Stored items
>>
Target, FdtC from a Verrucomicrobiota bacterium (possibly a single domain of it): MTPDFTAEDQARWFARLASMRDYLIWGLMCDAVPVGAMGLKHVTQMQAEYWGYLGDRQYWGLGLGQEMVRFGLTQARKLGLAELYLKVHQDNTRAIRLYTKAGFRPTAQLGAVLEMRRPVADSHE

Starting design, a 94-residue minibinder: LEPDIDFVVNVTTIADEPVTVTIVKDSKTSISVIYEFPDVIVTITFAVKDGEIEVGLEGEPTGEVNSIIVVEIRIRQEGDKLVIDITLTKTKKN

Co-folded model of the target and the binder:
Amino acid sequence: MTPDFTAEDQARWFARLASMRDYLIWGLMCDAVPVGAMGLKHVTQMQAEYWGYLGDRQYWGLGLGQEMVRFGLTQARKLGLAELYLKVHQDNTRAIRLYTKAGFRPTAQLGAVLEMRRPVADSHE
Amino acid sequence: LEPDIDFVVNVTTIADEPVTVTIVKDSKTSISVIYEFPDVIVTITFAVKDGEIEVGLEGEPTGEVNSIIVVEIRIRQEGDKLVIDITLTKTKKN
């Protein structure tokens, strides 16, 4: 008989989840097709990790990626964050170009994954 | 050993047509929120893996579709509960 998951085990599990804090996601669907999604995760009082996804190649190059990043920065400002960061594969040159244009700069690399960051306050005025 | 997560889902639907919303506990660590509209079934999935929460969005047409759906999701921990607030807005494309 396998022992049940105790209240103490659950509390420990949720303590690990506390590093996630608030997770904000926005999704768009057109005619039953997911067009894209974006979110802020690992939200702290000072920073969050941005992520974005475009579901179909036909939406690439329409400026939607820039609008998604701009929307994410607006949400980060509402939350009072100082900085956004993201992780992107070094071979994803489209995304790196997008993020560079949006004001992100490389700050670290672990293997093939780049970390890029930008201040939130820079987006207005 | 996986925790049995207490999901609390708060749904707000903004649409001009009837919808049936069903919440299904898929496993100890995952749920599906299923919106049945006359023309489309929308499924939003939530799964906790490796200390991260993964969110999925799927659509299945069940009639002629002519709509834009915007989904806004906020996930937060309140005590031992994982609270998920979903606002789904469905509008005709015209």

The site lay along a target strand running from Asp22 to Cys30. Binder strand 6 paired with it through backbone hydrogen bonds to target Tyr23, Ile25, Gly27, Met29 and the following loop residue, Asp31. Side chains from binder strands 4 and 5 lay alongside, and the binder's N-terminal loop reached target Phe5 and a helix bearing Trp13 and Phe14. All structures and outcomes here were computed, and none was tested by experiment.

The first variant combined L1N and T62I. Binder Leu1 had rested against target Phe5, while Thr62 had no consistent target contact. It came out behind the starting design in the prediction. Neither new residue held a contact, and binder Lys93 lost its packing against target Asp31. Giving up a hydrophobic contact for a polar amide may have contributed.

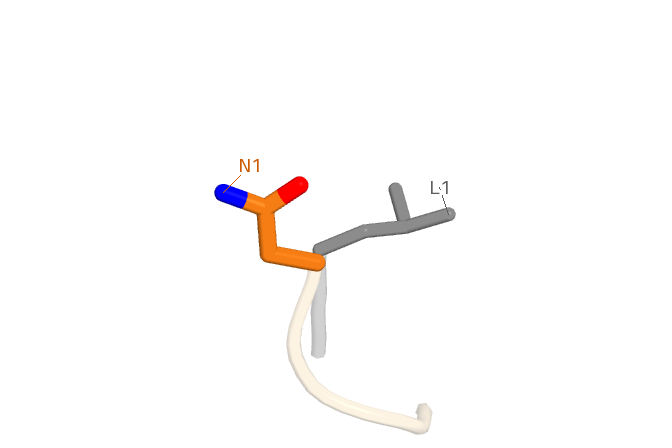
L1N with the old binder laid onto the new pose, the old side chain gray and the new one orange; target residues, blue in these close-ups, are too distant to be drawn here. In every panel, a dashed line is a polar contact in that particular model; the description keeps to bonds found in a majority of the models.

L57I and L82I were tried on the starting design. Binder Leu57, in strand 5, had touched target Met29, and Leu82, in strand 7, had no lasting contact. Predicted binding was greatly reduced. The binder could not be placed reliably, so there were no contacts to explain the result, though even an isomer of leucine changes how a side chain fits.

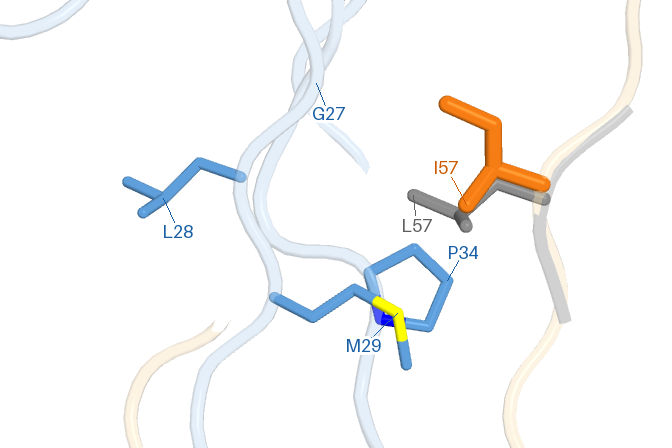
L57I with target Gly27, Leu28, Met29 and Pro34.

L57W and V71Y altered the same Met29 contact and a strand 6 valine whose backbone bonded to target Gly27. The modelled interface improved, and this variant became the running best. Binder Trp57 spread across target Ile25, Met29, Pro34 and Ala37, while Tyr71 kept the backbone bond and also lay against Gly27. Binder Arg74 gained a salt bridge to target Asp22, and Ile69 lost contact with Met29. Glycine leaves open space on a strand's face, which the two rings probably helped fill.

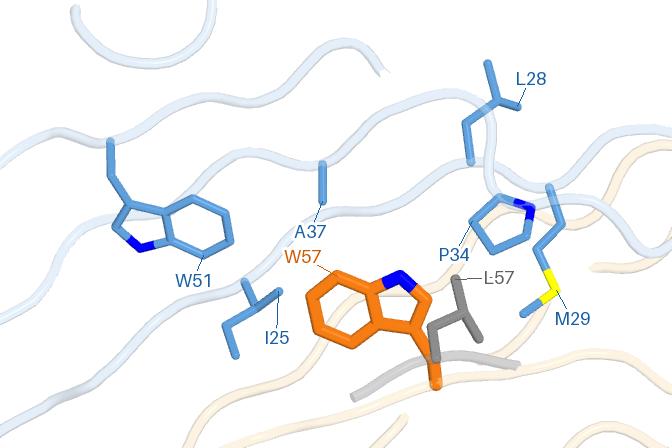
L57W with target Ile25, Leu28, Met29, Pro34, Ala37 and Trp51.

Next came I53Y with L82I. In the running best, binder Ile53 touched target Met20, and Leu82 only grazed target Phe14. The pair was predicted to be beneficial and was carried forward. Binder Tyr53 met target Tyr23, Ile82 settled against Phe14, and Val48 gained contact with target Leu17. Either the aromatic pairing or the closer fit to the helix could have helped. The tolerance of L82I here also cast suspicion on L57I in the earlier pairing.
<<
Exercise objective:
The answer must consist of every line from the records above that holds "MTPDFTAEDQARWFARLASMRDYLIWGLMCDAVPVGAMGLKHVTQMQAEYWGYLGDRQYWGLGLGQEMVRFGLTQARKLGLAELYLKVHQDNTRAIRLYTKAGFRPTAQLGAVLEMRRPVADSHE".

Completed task:
Target, FdtC from a Verrucomicrobiota bacterium (possibly a single domain of it): MTPDFTAEDQARWFARLASMRDYLIWGLMCDAVPVGAMGLKHVTQMQAEYWGYLGDRQYWGLGLGQEMVRFGLTQARKLGLAELYLKVHQDNTRAIRLYTKAGFRPTAQLGAVLEMRRPVADSHE
Amino acid sequence: MTPDFTAEDQARWFARLASMRDYLIWGLMCDAVPVGAMGLKHVTQMQAEYWGYLGDRQYWGLGLGQEMVRFGLTQARKLGLAELYLKVHQDNTRAIRLYTKAGFRPTAQLGAVLEMRRPVADSHE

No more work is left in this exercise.